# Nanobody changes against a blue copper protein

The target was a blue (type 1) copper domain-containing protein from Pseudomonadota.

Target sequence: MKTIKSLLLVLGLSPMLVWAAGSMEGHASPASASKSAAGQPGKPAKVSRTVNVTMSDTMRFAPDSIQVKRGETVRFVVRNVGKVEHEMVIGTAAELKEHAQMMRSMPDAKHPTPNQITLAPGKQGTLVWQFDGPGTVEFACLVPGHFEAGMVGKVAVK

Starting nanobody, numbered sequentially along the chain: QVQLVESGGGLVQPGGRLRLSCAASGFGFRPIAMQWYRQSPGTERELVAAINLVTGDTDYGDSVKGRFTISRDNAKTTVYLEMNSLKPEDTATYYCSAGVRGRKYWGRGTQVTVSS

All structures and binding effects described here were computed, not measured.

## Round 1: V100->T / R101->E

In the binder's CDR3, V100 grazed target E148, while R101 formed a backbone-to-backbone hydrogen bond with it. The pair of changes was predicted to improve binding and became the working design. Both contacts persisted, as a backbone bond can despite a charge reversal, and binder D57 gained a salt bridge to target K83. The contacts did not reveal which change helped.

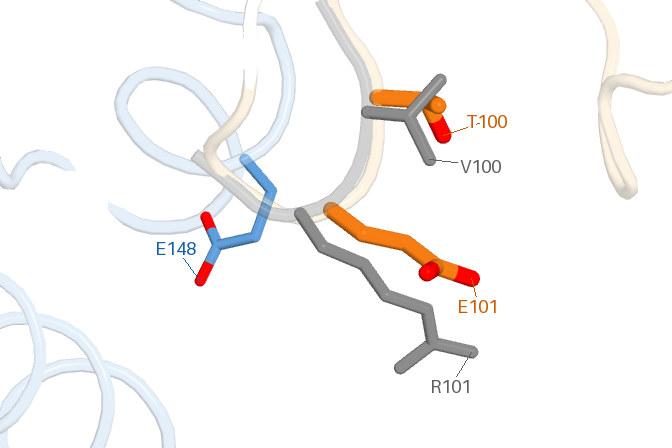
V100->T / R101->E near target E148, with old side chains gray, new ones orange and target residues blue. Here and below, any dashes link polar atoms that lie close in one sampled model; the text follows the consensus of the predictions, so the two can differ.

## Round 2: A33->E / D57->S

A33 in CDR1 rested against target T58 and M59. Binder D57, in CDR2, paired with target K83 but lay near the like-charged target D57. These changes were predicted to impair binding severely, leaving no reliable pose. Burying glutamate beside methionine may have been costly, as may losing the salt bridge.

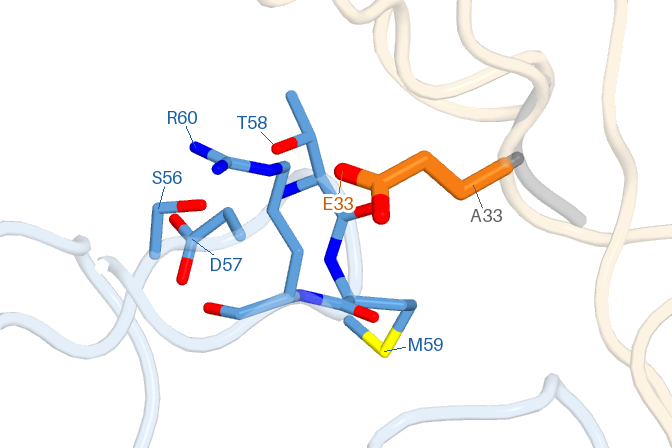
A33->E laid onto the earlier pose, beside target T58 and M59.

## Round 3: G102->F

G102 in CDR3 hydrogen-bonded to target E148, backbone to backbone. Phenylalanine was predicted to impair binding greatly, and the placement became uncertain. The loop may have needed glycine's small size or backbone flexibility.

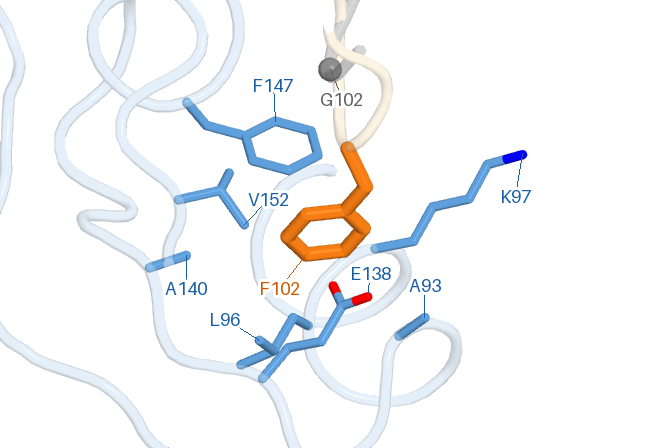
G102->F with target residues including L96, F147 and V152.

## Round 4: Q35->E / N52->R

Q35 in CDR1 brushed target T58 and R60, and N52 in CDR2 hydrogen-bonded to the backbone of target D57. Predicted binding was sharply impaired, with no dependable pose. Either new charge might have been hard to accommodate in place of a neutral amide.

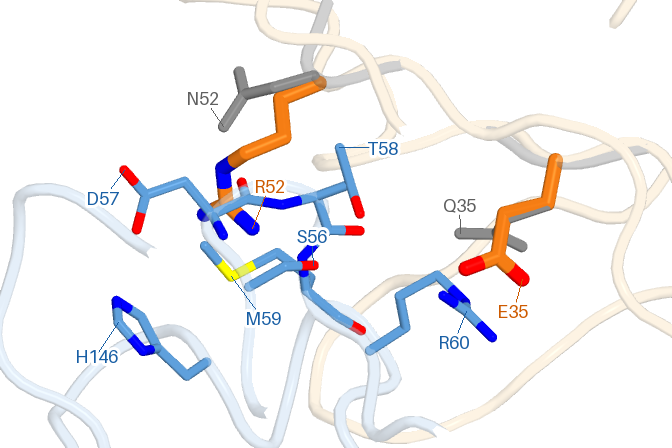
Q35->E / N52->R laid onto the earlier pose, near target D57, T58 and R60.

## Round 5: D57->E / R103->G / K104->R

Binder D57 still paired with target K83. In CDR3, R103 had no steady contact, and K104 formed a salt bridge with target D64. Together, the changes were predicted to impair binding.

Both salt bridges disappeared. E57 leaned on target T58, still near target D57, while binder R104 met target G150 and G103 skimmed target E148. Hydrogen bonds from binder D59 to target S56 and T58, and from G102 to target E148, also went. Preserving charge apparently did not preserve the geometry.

» **What to work on**
From the line that has "A33->E laid onto" through the line that has "## Round 3: G102->F", copy every line exactly as it appears above, and leave out all others.

» **Result for this exercise**
A33->E laid onto the earlier pose, beside target T58 and M59.

## Round 3: G102->F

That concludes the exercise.